The soldier was surprised to hear this from me, yet he still could not get over the fact that he had been afraid when he should have been courageous. I told him that there was nothing to be ashamed of and asked him what he would have done if a large truck was about to run him over on a road? Would he stand his ground and get killed or would he step aside?
“I’d step aside.” He said.
“Obviously, because you don’t want to die.” And as I finished the sentence it occurred to me that everything about this conversation was highly surreal. There I was counseling this 23-year-old Marine whose day job consisted in dodging IED’s (improvised explosive devices) and in general policing a people, the Iraqis, who at best wanted to have nothing to do with him and his army and at worst wished him dead. How could someone, I thought, who did this for a living be afraid of the bulls? But afraid he’d been and ashamed he remained until I reminded him that tomorrow was another day and that the bulls would run again that if he really felt he needed to prove something then he’d have his chance.
Of course, as the events of this year has shown, if ever a reminder was needed, running with the bulls is an extremely dangerous activity and should never be taken likely. Even the most experienced runners can have a bad day and end up in the hospital. A Scottish friend of mine who has been running for over twenty years fell down and banged his head and was taken to the hospital in an ambulance for CAT scan. It was the first time that he’d run the Curva at Estafeta in 137 runs and the first time that he’d ever fallen.
The young man from Madrid who died was also an experienced runner and was from a family where his father and his grandfather, natives of Navarra, had also been runners. From what I’ve been told he carefully prepared every encierro that he ever did. He would go to bed early the night before, would never dream of showing up on the course drunk and at 27 was in his prime. Still, the encierro is such that all it takes is one moment of bad luck and all the experience and agility of a young man means nothing.

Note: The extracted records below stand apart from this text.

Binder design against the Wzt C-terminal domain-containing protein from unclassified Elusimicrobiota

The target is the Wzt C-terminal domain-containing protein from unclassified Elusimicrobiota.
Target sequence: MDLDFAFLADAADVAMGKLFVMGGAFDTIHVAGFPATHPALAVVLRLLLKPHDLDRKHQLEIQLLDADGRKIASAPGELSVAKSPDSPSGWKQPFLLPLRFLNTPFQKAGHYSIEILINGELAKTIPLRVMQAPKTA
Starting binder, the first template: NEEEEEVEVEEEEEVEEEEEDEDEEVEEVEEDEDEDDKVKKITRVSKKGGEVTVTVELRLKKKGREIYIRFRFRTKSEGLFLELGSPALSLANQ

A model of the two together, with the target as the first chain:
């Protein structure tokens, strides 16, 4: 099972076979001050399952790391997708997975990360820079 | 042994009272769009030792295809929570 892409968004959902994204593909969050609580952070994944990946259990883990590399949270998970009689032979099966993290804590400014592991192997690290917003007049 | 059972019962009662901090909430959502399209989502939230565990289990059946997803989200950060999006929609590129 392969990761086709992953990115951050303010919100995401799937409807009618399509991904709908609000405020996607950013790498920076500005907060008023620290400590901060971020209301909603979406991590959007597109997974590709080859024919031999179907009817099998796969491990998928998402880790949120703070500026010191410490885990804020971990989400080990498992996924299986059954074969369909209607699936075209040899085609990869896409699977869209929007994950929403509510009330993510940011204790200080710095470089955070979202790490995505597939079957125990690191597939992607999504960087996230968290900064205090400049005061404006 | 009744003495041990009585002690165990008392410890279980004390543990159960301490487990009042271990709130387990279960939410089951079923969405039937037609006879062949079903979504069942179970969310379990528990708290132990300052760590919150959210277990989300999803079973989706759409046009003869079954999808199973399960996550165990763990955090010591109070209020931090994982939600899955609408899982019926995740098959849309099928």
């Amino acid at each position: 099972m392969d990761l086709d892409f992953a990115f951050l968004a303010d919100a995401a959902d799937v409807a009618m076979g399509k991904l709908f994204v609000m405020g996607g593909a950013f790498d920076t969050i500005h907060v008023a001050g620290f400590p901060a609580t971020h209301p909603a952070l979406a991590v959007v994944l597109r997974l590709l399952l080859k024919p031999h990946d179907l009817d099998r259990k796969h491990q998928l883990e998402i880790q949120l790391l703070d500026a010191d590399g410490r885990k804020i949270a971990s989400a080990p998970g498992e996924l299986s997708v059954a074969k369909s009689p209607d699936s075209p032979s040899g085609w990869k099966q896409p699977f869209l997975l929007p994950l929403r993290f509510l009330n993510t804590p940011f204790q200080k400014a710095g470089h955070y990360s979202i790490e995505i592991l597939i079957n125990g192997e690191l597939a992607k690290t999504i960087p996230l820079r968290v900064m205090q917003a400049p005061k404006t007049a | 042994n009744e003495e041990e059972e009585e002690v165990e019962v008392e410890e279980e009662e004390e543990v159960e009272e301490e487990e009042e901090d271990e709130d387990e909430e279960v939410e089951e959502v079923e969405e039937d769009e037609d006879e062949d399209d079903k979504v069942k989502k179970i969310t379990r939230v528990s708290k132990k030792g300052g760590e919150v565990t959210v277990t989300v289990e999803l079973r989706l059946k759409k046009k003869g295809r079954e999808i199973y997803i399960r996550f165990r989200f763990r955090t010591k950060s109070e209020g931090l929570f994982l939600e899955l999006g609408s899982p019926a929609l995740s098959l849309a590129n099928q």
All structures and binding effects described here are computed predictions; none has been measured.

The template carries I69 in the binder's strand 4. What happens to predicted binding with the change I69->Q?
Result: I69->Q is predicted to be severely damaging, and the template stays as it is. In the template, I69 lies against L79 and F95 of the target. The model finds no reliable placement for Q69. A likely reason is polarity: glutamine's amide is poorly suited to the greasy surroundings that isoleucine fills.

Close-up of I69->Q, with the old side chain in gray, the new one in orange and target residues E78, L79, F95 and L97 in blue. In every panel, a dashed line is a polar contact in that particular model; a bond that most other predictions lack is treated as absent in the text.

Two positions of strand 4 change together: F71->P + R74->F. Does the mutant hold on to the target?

After his death and the other serious injuries in this year’s Fiesta, some have suggested that the encierros be restricted to those who know what they are doing and who run with the bulls having properly prepared themselves for the task. In short that it be restricted to “professional runners”. I, however, think that the encierro should be left as it is, i.e. open to any sober adult who wants to run it.
Those who participate are volunteers. No one is forcing them to do this, just as no one forces a boxer to enter the ring with an opponent who could, in theory at least, kill him. And what of skydiving, or even surfing, or road cycling? In Italy I practiced amateurial level road racing and occasionally there were riders who would fall off their bikes on steep descents in the Italian Alps and die. It was a always a rare event but you knew that there was a risk and tried to race as safely as possible, still life is full of surprises and bad luck does happen. I remember that I cycled because I loved the sport and loved the feeling of rushing down a mountain at 70 kilometers an hour on two very thin tires.
I didn’t want to get hurt but at the same time whenever I heard about people who had fallen badly I never thought about quitting. It was just a part of my sport and I imagine that those who run in the encierro feel the same way about theirs.
I remember once asking a bullfighter why he kept going back to fight, in spite of his many serious injuries and he told me, “John, death is all around us, and we are going to die no matter what we do eventually. The important, though, thing is how we live our lives.” Now perhaps I’m wrong but I think that this is also the essence of the Fiesta, how you live your life. My grandfather understood this when he went there for the first time in 1923 and it is something that I was able to see with my own eyes 85 years later.